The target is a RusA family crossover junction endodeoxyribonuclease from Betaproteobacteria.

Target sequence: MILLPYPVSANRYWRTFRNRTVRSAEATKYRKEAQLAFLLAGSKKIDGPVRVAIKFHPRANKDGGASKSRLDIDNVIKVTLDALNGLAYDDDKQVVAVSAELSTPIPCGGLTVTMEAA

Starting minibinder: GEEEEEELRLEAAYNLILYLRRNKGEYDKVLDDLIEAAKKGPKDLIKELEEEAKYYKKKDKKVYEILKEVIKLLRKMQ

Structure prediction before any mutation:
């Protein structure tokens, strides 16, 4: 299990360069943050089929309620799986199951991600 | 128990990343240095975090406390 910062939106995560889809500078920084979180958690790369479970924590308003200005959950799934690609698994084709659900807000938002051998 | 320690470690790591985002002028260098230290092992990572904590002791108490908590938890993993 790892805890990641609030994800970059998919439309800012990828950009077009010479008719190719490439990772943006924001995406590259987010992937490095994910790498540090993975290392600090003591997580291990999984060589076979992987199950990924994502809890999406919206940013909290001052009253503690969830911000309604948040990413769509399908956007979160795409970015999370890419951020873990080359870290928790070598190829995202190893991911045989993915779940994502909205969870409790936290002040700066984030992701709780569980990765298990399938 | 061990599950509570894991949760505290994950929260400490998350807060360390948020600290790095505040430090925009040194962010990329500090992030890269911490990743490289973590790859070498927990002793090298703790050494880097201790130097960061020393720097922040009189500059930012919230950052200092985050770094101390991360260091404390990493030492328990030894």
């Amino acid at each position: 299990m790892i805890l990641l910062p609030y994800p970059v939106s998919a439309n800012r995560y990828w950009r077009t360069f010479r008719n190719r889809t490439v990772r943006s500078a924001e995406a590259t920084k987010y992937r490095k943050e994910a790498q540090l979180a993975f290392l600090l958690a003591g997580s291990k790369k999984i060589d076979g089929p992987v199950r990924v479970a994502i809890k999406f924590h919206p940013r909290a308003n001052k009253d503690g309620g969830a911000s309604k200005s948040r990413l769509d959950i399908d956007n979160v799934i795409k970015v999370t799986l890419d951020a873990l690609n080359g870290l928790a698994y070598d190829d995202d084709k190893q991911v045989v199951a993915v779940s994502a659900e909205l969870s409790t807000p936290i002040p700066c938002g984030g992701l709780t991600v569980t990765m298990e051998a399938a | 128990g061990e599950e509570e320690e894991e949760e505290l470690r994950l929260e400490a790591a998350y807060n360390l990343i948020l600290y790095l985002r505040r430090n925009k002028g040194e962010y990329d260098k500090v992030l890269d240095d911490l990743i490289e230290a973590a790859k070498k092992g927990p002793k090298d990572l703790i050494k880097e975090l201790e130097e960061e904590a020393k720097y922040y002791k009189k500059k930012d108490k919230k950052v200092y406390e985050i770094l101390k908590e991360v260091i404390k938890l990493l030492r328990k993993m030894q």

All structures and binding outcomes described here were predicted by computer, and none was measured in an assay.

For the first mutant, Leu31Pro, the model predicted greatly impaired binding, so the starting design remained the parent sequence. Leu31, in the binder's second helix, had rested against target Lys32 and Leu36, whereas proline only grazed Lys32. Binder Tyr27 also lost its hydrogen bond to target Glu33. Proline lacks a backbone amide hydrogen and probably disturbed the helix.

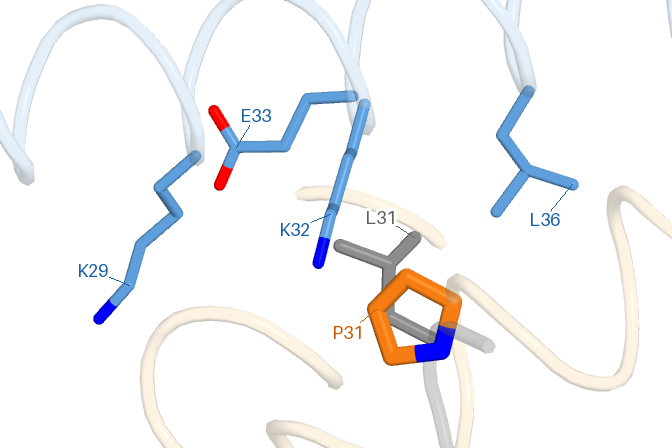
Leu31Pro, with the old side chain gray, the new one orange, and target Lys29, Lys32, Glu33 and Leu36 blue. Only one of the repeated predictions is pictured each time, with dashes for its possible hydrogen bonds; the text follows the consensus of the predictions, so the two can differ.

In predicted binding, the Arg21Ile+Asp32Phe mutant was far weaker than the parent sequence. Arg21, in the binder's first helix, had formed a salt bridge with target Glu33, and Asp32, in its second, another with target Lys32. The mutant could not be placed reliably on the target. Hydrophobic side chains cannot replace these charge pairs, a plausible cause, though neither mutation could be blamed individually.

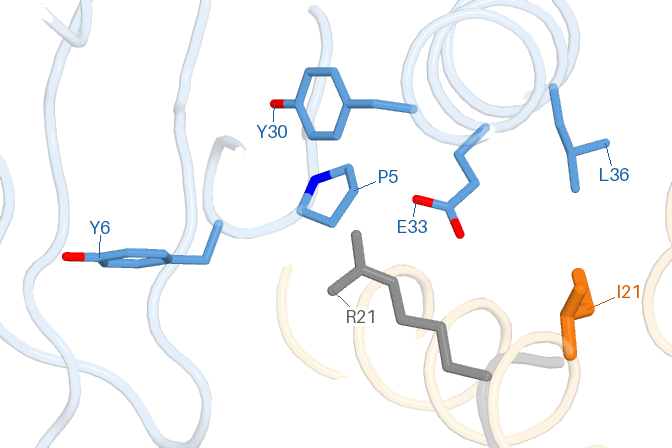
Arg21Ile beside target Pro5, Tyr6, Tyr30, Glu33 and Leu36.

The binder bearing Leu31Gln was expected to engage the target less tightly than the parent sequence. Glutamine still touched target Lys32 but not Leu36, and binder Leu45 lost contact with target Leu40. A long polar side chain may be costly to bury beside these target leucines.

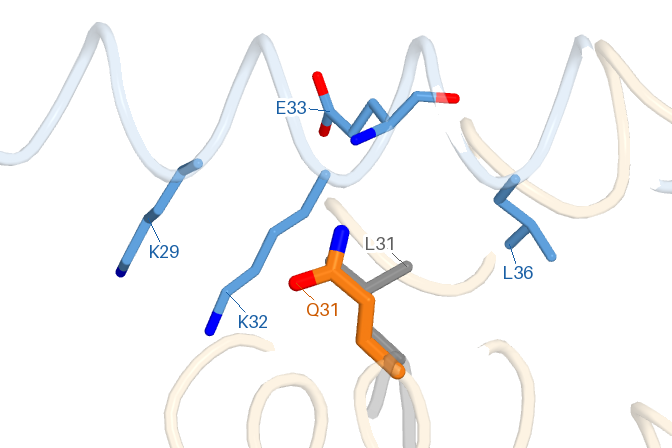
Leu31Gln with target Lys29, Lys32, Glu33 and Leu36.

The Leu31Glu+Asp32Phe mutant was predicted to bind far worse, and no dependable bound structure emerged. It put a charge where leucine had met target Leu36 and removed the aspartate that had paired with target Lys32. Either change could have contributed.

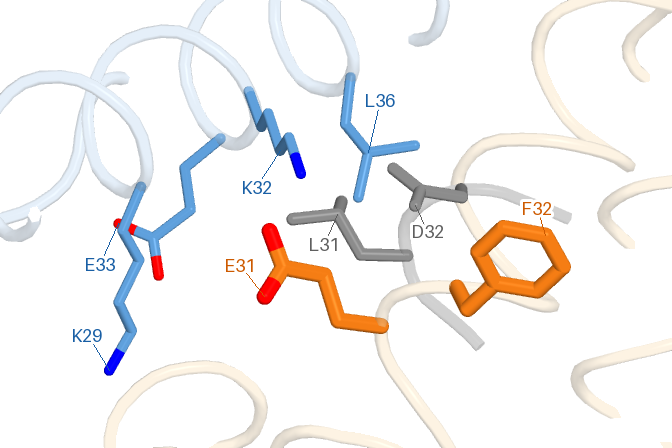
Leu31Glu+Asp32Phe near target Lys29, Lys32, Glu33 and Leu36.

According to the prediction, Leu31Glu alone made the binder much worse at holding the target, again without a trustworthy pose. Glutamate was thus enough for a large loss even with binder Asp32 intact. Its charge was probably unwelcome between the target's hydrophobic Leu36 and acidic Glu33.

===============

What you have to do: Give back exactly the lines from the beginning of the records through the line containing "Structure prediction before", and only those.

Problem solution:
The target is a RusA family crossover junction endodeoxyribonuclease from Betaproteobacteria.

Target sequence: MILLPYPVSANRYWRTFRNRTVRSAEATKYRKEAQLAFLLAGSKKIDGPVRVAIKFHPRANKDGGASKSRLDIDNVIKVTLDALNGLAYDDDKQVVAVSAELSTPIPCGGLTVTMEAA

Starting minibinder: GEEEEEELRLEAAYNLILYLRRNKGEYDKVLDDLIEAAKKGPKDLIKELEEEAKYYKKKDKKVYEILKEVIKLLRKMQ

Structure prediction before any mutation:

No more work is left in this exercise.